Araştırmacılar da hayatımızdan çıkaramadığımız bu duygunun faydalı birkaç yönü olduğunu bildirdi. Şöyle ki; endişe duymak, daha çok gelecek kaygısı taşımamıza sebep oluyor ve bu kaygı durumu pişmanlık duyduğumuz zamanlarda olduğu gibi bizi gelecekle ilgili daha derin düşüncelere itiyor. Örneğin; “Okul bitince ne yapacağım?” diye düşünmek, sizi okulu bitirmeden bir şeyler yapmak için çabalamaya teşvik ediyor. İçinde bulunduğunuz anda bu duygu ve düşünceler sizi strese soksa da araştırmacılar, aslında hayatınızda olumlu bir etki bıraktığını ve harekete geçirdiğini belirtiyor.
Peki iyimserlik ve güven?
Yayınlanan makaleye göre, iyimserlik aslında bizim güven duygumuzla doğru orantılı gelişen bir duygu.
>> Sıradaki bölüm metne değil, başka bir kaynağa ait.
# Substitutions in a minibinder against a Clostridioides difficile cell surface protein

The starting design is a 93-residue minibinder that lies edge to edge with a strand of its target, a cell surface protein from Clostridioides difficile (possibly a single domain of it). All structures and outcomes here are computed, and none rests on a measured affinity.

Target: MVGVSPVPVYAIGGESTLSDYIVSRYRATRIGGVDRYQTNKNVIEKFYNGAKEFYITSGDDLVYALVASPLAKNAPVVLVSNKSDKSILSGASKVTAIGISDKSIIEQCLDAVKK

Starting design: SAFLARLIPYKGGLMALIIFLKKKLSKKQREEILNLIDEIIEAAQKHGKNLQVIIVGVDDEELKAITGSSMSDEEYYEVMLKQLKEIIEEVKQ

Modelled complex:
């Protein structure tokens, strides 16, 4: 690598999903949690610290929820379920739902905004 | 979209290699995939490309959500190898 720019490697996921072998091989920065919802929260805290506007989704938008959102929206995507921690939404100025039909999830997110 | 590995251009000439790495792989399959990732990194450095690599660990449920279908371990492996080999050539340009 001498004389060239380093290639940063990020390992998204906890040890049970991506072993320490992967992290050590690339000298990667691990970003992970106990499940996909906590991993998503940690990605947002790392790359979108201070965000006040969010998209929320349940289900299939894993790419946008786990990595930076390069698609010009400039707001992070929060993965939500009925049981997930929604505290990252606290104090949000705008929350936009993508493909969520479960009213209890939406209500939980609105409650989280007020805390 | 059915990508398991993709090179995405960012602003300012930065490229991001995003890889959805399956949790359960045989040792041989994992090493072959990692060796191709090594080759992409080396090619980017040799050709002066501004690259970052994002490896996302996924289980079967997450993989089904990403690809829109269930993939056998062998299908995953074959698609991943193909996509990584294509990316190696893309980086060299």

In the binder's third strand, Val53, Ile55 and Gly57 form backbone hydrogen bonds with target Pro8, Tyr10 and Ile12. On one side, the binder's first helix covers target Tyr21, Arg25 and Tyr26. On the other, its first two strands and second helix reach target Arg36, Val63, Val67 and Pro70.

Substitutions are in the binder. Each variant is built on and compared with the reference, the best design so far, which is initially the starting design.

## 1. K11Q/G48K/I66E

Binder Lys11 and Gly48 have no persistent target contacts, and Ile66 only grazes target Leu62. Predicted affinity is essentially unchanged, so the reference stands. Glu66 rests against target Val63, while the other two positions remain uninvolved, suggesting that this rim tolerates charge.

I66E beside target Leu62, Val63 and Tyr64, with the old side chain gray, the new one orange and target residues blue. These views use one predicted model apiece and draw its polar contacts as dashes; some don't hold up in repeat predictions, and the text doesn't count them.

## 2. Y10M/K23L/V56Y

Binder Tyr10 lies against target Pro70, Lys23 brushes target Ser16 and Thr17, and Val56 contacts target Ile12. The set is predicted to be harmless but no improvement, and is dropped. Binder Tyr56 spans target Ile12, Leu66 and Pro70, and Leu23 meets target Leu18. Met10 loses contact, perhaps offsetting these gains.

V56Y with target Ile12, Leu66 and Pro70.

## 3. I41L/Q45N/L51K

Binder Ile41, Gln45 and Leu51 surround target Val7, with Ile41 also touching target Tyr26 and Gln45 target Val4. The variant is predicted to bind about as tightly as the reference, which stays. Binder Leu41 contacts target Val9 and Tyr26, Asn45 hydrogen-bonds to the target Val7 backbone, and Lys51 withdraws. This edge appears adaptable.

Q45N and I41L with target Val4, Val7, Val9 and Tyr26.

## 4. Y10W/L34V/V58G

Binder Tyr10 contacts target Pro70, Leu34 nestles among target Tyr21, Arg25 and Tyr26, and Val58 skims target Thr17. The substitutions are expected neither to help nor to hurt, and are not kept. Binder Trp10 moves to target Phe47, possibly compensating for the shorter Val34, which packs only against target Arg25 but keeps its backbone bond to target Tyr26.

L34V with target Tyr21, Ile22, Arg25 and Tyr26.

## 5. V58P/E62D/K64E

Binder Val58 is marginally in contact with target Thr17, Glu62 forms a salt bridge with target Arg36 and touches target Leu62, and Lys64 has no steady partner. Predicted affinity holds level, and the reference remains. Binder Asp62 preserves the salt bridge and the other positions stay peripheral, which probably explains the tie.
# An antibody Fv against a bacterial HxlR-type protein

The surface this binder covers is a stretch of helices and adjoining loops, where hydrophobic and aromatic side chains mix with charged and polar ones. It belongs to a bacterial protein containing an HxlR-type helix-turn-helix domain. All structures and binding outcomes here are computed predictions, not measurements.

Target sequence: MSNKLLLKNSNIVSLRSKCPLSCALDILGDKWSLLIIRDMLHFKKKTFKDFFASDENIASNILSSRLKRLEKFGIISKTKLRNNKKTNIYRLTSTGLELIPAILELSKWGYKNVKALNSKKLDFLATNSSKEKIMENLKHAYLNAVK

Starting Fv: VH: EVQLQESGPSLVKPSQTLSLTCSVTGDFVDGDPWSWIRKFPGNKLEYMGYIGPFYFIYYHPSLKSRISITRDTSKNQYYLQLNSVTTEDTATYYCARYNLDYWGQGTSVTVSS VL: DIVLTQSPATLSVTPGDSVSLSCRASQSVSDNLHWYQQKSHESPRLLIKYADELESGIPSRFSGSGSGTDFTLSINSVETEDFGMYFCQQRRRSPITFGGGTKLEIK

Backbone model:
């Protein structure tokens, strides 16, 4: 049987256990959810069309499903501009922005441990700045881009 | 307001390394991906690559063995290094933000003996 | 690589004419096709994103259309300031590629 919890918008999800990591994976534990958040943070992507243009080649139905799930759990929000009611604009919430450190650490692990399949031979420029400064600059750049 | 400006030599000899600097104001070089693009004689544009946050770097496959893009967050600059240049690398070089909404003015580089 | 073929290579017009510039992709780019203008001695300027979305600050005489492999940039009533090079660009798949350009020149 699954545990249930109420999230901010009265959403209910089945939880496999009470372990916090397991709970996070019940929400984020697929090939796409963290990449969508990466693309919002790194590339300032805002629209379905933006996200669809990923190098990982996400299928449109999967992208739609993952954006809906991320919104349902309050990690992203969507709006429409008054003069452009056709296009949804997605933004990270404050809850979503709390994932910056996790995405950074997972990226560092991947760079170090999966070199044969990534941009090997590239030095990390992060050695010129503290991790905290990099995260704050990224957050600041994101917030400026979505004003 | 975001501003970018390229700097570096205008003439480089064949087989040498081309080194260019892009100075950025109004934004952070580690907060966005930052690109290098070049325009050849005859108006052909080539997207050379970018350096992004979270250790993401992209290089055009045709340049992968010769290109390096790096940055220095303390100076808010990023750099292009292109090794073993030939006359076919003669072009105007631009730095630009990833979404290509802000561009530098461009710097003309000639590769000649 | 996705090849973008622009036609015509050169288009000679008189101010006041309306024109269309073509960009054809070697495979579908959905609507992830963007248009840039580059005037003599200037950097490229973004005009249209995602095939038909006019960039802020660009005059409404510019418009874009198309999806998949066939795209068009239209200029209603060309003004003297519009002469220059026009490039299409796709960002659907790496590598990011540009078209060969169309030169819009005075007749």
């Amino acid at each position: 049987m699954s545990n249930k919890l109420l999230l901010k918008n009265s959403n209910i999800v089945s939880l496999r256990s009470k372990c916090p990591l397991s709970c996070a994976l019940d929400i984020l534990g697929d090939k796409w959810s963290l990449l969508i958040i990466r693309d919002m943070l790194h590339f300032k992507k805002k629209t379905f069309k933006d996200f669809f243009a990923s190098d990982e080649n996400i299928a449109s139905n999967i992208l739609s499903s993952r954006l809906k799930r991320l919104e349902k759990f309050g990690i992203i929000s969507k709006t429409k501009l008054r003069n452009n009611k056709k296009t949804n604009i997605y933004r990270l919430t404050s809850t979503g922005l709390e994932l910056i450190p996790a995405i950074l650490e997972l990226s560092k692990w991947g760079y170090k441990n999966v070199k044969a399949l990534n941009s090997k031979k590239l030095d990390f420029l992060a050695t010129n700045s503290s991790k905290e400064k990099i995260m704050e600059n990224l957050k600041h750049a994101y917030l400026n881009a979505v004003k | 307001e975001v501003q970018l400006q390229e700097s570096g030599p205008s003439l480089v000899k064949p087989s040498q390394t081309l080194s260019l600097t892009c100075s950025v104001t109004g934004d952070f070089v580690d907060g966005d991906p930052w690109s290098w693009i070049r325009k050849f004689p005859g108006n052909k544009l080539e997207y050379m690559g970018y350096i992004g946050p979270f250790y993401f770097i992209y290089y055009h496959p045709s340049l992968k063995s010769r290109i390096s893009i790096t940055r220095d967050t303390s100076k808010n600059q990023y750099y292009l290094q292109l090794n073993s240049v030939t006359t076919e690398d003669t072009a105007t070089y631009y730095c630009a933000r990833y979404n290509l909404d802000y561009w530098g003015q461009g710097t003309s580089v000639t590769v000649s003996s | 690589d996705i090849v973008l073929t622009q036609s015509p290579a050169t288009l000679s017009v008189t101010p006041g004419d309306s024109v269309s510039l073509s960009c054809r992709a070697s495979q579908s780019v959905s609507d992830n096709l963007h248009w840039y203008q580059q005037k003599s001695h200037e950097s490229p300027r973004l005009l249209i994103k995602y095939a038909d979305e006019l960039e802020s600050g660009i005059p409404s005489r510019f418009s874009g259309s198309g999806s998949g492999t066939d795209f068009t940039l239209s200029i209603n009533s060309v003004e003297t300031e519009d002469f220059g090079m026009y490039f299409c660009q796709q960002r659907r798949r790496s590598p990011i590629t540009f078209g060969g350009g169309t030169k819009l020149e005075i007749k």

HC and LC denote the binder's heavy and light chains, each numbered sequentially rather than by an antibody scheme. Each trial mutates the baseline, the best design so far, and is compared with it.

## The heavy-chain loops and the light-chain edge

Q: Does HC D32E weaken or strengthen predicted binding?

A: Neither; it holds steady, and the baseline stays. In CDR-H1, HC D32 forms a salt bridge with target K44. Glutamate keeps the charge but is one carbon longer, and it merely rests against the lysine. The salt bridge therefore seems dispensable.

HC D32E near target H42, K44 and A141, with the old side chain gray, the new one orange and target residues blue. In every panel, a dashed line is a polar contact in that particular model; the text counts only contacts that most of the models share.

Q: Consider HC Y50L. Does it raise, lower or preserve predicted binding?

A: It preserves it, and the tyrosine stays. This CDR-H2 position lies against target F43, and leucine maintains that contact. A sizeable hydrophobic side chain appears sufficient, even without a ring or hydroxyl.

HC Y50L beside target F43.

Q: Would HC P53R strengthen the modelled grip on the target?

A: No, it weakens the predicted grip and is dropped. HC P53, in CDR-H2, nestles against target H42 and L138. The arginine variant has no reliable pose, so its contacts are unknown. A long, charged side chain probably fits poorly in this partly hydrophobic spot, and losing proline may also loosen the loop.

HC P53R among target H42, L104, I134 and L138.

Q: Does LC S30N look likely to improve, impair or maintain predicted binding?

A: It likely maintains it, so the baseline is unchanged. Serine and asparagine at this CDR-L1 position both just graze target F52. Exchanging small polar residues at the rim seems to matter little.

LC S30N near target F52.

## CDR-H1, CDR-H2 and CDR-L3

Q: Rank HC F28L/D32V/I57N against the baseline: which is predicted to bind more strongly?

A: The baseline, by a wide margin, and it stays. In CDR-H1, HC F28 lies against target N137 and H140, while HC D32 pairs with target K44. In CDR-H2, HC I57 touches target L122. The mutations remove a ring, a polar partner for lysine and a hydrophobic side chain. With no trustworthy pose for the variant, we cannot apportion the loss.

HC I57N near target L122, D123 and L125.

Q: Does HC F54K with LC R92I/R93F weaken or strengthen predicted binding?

Bunu da küçük bir örnekle açıklayacak olursak; bir sınava çalıştığınızda, o sınava karşı daha iyimser duygular beslersiniz çünkü çalıştığınız için kendinize güveniniz vardır. Yani aslında iyimserlik, içine girdiğiniz bir ruh hali değil; sizin kendinizi soktuğunuz bir duygu olarak karşınıza çıkar. Ancak araştırmacılar, aşırı güvenmenin ve fazla iyimser olmanın da özellikle ikili ilişkilerde bir soruna dönüşebileceğini söylüyor.
Kısaca özetlemek gerekirse; araştırmacılar, olumlu veya olumsuz her duygunun aşırıya kaçılmadığı takdirde bir sorun oluşturmadığını söylüyor. Yani pişmanlık, endişe, öfke gibi duyguları bile kendinize fayda sağlayabilecek şekilde kullanabilirsiniz. Ek olarak iyimserlik, güven gibi olumlu duygular da aşırıya kaçtığınızda size fayda değil zarar verebilir.